From Table 3 and Table 4, the proposed model has high specificity and sensitivity. The highest specificity was obtained on SECOM and Hill-without data sets. The highest sensitivity was obtained on isolet and Hill-without data sets compared with other methods. In addition, specificity and sensitivity are commonly used diagnostic methods in clinical practice. The higher the value is, the more real, reliable and practical the diagnosis result will be.

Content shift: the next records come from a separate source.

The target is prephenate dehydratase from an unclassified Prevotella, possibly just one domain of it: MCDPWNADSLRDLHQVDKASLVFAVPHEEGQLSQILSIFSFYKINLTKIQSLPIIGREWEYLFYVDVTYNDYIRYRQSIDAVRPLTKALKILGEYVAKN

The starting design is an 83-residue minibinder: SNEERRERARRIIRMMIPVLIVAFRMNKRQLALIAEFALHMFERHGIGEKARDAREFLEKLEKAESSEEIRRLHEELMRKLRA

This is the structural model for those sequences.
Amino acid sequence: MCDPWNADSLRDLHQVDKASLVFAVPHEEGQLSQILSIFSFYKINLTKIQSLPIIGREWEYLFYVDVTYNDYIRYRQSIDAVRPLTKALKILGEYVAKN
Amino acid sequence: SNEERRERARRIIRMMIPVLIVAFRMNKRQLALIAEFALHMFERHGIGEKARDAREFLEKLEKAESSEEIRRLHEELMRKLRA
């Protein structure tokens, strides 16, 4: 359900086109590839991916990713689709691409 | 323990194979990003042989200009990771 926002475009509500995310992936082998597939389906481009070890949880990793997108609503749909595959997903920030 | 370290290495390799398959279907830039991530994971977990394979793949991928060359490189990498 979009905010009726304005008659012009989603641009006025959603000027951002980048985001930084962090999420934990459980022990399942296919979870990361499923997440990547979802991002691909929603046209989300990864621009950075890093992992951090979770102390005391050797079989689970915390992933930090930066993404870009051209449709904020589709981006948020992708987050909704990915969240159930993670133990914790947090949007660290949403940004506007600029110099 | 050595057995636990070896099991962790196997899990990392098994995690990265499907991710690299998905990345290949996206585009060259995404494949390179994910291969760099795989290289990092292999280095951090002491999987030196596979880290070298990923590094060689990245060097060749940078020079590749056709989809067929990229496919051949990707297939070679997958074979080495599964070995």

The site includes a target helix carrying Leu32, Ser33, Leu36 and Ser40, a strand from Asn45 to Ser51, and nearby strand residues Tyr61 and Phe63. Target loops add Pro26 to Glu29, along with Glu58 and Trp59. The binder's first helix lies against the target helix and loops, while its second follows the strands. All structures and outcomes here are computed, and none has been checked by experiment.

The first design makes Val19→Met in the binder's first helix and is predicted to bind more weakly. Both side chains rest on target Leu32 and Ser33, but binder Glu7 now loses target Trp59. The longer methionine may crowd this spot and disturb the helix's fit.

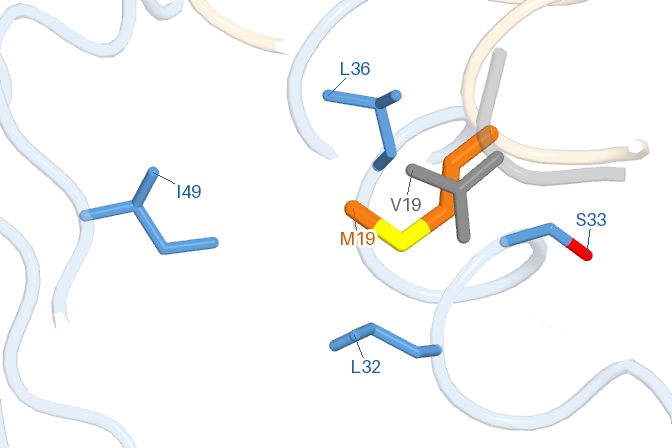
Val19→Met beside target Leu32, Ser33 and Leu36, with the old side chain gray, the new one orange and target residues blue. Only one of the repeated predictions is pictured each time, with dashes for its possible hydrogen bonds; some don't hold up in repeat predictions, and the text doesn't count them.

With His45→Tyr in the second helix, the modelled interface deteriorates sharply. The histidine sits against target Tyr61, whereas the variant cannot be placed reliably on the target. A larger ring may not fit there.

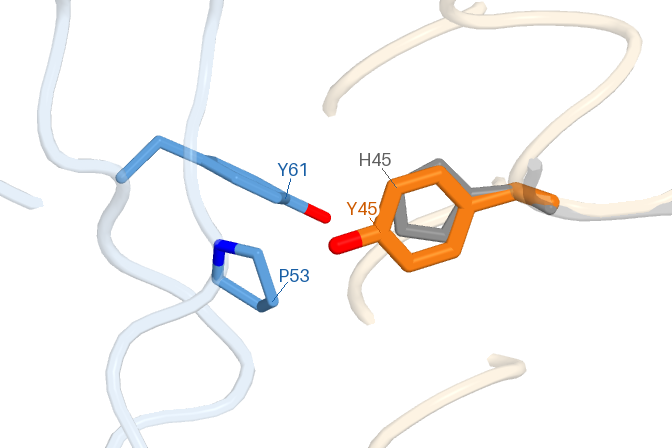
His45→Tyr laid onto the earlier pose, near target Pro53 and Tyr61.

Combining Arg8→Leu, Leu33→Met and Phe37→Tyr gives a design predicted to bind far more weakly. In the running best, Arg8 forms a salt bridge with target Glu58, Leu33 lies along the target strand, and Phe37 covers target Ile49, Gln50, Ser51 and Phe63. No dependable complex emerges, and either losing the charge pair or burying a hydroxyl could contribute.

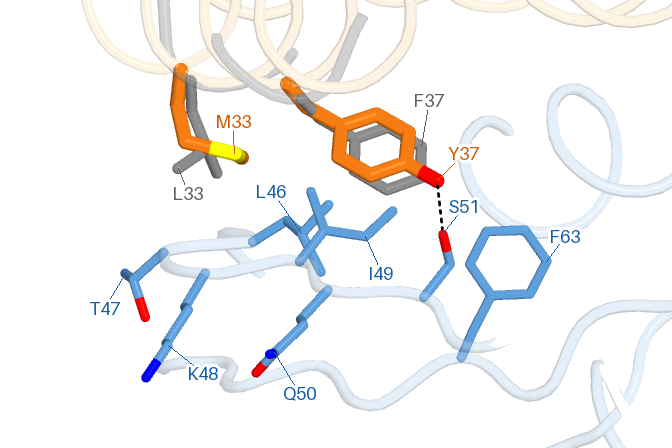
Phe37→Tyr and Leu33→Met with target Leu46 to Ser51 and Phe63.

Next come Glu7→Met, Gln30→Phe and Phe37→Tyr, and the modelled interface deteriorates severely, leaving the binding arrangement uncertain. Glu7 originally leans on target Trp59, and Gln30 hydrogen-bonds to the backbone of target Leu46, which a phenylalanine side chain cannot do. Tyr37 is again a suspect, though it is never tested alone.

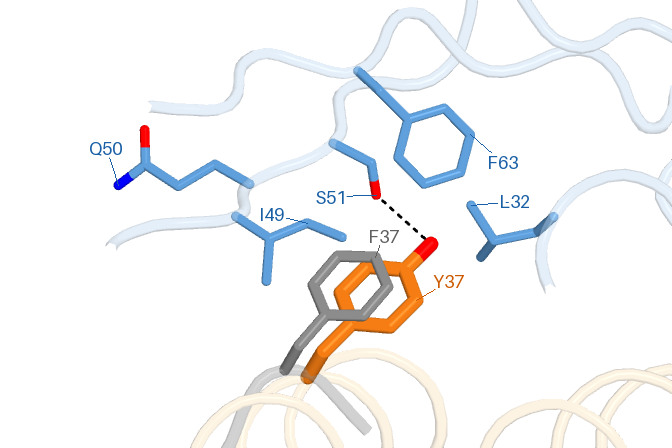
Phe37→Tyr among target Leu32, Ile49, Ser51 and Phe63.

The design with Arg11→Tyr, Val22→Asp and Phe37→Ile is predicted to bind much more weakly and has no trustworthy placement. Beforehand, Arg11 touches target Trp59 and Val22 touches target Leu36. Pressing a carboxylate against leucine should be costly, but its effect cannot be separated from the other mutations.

From Fig. 1, the more labeled data we have, the lower cost we can achieve, in most cases. We also notice that SF_CSSI outperformed other CSLS, CSFS and CSEFS methods on almost all cases, which indicates that CSLS, CSFS and CSEFS can be improved with unlabeled data. This verifies the effectiveness of the semi-supervised feature selection method. In addition, the proposed method has the minimum total cost on most cases, especially in Hill-without data set.

3.4 Conclusion

This paper considers the misclassification and the structural information of the paired samples on each feature dimension. In addition, the information theory method is used to introduce a feature information matrix to simultaneously maximize joint relevancy of different pairwise feature combinations in relation to the target feature graphs and minimize redundancy among selected features. Compared with previous research on semi-supervised feature selection, this paper comprehensively considers the cost of misclassification, the structure information of paired samples on the feature dimension, and the information relationship of paired features. In general, it is more interpretable and generalizable for our method than others in this paper. Experiments on 8 real data sets show that the proposed method has better feature selection results.

In future work, we will try to extend our method to conduct a cost-sensitive multi-class classification.